Indian National Congress menyebut dirinya sebagai partai untuk semua orang India. Meski begitu, anggota Muslim League khawatir partai itu hanya mewakili kepentingan Hindu. India yang bersatu, menurut Jinnah, akan memberikan kendali kepada umat Hindu atas minoritas Muslim. Sebaliknya, partai tersebut menuntut otonomi melalui pembentukan negara yang disebut Pakistan.
Masalah menjadi lebih rumit ketika, pada tahun 1946, perundingan antara kedua kelompok tersebut gagal. Jinnah menyerukan “direct action day” untuk protes Muslim. “Kita akan memiliki India yang terbagi atau India yang hancur,” katanya.
Seruan itu mengakibatkan bencana. Pada tanggal 16 Agustus 1946, kerusuhan Muslim-Hindu meletus di Kalkuta, ibu kota provinsi Benggala.
“Suasananya sangat menegangkan,” tulis seorang pejabat militer dalam sebuah laporan. “Hasil dari kerusuhan ini adalah ketidakpercayaan total antara masyarakat.”
Diperkirakan 4.000 orang tewas dan 10.000 orang terluka dalam konflik tersebut, dan 100.000 orang kehilangan tempat tinggal.

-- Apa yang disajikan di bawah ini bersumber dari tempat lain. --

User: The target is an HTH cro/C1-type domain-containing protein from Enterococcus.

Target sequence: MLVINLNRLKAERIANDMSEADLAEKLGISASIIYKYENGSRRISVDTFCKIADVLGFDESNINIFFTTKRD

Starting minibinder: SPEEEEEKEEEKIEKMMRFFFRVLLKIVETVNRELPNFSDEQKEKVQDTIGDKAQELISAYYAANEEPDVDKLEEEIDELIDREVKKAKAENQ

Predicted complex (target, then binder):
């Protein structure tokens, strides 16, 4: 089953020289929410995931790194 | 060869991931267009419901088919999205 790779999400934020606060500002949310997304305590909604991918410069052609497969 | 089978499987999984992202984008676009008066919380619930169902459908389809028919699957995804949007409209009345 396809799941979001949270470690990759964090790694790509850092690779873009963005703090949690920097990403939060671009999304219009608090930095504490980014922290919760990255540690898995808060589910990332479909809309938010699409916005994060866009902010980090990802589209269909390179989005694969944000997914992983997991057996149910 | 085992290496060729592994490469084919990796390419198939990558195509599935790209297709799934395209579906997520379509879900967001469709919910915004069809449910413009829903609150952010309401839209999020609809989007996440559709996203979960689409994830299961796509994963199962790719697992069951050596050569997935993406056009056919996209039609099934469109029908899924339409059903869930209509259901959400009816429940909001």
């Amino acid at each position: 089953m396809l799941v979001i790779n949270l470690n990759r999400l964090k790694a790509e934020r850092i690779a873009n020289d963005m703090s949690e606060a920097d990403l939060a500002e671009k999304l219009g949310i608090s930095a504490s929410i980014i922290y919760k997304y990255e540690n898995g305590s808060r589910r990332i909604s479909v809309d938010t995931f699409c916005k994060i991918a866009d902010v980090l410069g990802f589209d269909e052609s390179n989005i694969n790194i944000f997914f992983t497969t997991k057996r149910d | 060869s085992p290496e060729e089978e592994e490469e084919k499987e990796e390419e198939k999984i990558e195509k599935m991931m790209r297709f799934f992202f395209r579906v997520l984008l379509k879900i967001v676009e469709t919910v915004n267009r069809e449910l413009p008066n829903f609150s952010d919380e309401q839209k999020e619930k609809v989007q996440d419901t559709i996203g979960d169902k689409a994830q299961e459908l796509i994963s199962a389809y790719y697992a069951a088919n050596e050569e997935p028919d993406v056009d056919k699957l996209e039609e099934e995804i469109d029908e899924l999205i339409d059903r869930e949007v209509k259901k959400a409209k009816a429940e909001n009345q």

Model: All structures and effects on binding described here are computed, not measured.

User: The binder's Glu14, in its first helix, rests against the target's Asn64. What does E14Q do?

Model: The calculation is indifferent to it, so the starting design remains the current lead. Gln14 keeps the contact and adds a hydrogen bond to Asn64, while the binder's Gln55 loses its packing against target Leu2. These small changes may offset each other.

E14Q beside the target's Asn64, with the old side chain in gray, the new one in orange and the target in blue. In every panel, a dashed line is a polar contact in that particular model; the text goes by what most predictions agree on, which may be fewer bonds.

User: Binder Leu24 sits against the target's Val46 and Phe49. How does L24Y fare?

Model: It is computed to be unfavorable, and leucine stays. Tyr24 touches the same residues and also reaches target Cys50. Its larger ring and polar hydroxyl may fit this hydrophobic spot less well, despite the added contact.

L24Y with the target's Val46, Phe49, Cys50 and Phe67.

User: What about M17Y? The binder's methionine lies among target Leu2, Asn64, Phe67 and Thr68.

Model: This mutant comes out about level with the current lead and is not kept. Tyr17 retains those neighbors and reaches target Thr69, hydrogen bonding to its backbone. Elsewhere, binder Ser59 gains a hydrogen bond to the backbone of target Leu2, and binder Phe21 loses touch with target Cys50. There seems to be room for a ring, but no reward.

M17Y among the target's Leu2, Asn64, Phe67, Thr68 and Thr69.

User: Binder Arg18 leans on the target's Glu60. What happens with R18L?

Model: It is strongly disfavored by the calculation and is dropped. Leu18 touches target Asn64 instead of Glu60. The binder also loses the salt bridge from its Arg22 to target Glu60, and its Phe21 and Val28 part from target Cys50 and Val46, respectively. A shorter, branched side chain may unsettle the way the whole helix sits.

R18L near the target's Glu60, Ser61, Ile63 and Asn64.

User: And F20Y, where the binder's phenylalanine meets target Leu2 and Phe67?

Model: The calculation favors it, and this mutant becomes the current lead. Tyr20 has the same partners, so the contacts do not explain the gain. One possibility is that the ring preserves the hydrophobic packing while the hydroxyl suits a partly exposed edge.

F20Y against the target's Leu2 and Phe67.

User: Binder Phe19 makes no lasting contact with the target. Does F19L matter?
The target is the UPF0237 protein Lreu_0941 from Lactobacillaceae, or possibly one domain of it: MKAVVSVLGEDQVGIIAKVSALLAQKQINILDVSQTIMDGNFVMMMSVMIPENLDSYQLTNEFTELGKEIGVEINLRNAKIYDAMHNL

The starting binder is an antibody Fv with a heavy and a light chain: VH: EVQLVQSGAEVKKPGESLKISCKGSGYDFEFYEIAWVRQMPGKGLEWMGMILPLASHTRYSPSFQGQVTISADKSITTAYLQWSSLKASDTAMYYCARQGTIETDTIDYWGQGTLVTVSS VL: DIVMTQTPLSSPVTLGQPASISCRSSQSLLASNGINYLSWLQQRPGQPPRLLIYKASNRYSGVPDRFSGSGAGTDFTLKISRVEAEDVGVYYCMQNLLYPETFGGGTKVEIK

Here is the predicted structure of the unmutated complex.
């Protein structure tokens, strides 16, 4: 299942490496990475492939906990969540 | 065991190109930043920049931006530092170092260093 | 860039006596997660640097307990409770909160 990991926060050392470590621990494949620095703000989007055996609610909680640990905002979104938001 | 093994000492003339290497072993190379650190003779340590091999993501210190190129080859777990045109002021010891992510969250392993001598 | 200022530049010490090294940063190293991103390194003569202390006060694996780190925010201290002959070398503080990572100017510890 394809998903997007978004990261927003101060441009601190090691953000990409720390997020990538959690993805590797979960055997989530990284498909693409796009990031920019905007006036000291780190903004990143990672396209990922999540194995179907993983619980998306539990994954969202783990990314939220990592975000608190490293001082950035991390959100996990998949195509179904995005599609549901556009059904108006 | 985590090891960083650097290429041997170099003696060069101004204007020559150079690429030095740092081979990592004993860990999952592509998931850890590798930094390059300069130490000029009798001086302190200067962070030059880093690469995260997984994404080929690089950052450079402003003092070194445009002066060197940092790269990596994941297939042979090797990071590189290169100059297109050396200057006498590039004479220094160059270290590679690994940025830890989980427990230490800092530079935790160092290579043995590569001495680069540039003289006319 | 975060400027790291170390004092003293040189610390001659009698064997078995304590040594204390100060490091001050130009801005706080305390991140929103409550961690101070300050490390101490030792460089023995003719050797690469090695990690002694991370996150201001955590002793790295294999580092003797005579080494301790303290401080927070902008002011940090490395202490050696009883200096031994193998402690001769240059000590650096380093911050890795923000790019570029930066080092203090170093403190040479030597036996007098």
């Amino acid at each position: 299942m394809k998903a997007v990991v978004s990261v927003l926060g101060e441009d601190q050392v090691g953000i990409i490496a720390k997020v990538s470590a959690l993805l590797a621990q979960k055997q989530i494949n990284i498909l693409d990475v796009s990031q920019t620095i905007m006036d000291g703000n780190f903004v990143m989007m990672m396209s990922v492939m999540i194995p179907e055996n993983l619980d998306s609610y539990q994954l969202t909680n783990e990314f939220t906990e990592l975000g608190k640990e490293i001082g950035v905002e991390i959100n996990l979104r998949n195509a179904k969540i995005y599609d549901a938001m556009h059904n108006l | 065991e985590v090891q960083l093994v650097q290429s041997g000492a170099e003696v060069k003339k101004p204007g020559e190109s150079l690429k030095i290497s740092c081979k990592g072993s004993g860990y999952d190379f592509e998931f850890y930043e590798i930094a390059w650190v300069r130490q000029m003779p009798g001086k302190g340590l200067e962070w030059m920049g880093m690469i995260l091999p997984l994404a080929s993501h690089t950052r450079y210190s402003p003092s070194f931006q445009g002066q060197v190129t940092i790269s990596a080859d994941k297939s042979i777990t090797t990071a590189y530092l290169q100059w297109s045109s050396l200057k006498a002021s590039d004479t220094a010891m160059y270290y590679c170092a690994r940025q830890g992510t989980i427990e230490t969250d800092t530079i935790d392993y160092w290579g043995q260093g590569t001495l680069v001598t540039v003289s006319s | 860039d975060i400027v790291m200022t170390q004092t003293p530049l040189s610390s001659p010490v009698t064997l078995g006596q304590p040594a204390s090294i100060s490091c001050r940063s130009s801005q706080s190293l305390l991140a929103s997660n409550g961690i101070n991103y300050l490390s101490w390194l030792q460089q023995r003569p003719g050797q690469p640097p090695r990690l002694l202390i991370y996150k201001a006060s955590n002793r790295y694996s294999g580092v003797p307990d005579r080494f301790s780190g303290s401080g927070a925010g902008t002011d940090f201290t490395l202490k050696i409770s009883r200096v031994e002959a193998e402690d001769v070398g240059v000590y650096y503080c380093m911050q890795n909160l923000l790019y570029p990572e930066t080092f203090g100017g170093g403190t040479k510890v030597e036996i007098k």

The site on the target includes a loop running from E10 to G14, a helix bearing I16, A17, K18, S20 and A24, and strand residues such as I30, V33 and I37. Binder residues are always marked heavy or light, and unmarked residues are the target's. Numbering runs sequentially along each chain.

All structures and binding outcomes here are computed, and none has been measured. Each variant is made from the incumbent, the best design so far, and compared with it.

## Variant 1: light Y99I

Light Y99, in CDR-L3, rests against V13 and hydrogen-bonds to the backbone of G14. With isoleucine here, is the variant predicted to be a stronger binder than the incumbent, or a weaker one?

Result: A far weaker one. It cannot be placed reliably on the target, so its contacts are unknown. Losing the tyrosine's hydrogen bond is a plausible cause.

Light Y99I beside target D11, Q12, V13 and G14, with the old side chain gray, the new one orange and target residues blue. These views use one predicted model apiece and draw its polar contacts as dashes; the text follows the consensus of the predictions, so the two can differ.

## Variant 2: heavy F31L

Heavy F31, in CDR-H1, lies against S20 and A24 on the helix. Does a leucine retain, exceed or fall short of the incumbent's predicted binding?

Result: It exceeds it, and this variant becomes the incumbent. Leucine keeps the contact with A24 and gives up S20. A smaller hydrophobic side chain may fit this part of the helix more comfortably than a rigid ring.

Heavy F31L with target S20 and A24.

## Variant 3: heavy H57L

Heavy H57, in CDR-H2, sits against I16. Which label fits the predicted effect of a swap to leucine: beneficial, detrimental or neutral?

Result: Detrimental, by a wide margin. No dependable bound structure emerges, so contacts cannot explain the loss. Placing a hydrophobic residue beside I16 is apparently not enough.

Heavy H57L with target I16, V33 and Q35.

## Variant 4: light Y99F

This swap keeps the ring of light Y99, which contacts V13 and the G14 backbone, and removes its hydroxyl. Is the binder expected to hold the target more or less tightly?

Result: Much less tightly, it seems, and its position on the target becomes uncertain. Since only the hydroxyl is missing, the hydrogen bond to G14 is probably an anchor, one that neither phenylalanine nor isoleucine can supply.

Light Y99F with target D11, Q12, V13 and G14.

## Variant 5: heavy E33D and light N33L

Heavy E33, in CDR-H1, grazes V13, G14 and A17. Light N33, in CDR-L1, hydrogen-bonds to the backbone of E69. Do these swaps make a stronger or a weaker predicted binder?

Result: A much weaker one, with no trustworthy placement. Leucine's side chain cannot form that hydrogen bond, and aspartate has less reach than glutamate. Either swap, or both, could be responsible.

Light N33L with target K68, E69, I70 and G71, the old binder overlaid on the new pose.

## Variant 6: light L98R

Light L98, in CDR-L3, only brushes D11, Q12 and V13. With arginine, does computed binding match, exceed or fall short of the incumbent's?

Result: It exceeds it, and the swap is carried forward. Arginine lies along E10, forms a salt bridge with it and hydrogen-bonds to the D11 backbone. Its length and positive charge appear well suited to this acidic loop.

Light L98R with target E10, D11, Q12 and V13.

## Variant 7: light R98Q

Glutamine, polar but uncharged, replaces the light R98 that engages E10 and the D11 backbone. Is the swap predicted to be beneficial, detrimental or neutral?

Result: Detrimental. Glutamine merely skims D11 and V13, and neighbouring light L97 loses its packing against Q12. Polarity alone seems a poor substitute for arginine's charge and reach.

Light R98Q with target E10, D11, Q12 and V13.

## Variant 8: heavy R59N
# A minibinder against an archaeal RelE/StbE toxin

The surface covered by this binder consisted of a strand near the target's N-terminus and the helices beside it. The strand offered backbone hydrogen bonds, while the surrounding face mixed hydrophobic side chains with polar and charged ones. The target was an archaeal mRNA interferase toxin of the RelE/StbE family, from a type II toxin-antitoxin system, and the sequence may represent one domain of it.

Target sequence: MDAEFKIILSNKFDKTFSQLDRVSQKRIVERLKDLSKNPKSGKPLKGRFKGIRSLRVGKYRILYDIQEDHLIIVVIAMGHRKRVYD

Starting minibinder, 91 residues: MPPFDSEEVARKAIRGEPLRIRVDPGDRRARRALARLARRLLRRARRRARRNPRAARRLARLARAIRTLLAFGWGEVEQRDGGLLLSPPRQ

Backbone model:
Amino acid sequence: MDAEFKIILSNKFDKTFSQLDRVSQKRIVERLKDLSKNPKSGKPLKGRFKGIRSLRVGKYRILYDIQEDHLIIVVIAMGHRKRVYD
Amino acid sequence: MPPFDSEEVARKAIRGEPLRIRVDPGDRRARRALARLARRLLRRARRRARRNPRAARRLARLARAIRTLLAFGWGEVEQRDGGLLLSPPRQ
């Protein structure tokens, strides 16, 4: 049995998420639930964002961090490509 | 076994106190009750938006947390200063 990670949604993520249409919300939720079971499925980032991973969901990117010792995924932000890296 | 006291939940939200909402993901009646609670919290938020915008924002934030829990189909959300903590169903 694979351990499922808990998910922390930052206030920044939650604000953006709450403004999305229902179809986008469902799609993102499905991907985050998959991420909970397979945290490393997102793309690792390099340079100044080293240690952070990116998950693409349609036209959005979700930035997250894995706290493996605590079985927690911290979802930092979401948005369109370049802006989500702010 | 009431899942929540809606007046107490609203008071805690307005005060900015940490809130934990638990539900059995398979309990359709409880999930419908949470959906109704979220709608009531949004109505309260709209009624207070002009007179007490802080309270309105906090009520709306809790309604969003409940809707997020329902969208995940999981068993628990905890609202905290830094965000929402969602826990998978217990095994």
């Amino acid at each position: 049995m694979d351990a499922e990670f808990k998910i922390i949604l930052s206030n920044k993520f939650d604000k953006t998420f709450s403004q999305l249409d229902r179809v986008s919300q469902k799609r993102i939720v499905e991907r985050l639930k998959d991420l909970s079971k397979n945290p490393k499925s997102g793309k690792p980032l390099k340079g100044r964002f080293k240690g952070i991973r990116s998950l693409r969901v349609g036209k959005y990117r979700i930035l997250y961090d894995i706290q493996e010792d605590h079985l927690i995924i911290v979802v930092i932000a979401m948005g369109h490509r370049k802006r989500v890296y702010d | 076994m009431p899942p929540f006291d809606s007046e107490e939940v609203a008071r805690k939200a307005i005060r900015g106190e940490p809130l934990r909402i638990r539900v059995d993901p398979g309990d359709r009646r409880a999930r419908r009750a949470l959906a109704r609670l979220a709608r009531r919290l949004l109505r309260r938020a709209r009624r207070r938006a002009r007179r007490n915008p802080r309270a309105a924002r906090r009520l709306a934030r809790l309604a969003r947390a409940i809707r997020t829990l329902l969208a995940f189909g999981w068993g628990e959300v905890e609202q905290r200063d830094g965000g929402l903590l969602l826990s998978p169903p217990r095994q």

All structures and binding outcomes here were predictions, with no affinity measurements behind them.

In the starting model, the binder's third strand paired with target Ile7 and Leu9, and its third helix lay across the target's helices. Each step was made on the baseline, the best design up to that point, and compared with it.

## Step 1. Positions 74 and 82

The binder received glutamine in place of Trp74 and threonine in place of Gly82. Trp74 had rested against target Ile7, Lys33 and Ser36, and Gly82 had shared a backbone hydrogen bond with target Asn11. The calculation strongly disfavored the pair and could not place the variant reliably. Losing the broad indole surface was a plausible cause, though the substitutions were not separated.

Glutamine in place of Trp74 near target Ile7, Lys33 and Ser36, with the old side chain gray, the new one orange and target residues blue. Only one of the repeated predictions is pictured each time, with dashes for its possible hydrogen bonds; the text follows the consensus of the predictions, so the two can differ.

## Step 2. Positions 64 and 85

Inggris mengawasi pemisahan yang tergesa-gesa
Ketika India berada di ambang perang saudara, minat Inggris untuk mempertahankan kendalinya yang mulai memudar pun menguap. Menghadapi tekanan internasional untuk mundur, George VI mengirim sepupunya, Lord Louis Mountbatten, ke India pada Maret 1947. Ias mengatur penarikan mundur Inggris.
Mountbatten meyakinkan para pemimpin untuk menyetujui pembentukan dua negara baru. India yang mayoritas Hindu dan Pakistan yang mayoritas Muslim. Namun meskipun diberi waktu 1 tahun untuk menyelesaikan tugasnya, ia mempercepat jadwalnya.
Mountbatten memberi Cyril Radcliffe, pengacara Inggris yang belum pernah menginjakkan kaki di India, hanya 5 minggu untuk membagi negara menjadi dua. Radcliffe juga harus menandai batas-batas negara baru. Negara-negara kerajaan dapat memutuskan negara mana yang ingin mereka ikuti.
Radcliffe dan timnya diperintahkan untuk menggambar batas-batas yang menghormati mayoritas agama dan memprioritaskan batas-batas yang bersebelahan. “Garis Radcliffe” mudah digambar di daerah-daerah dengan mayoritas yang jelas.
Namun Radcliffe segera menemukan bahwa kelompok-kelompok agama tersebar di seluruh India. Di daerah seperti Bengal dan Punjab, yang memiliki populasi Hindu dan Muslim yang hampir sama, menggambar garis terbukti sangat sulit.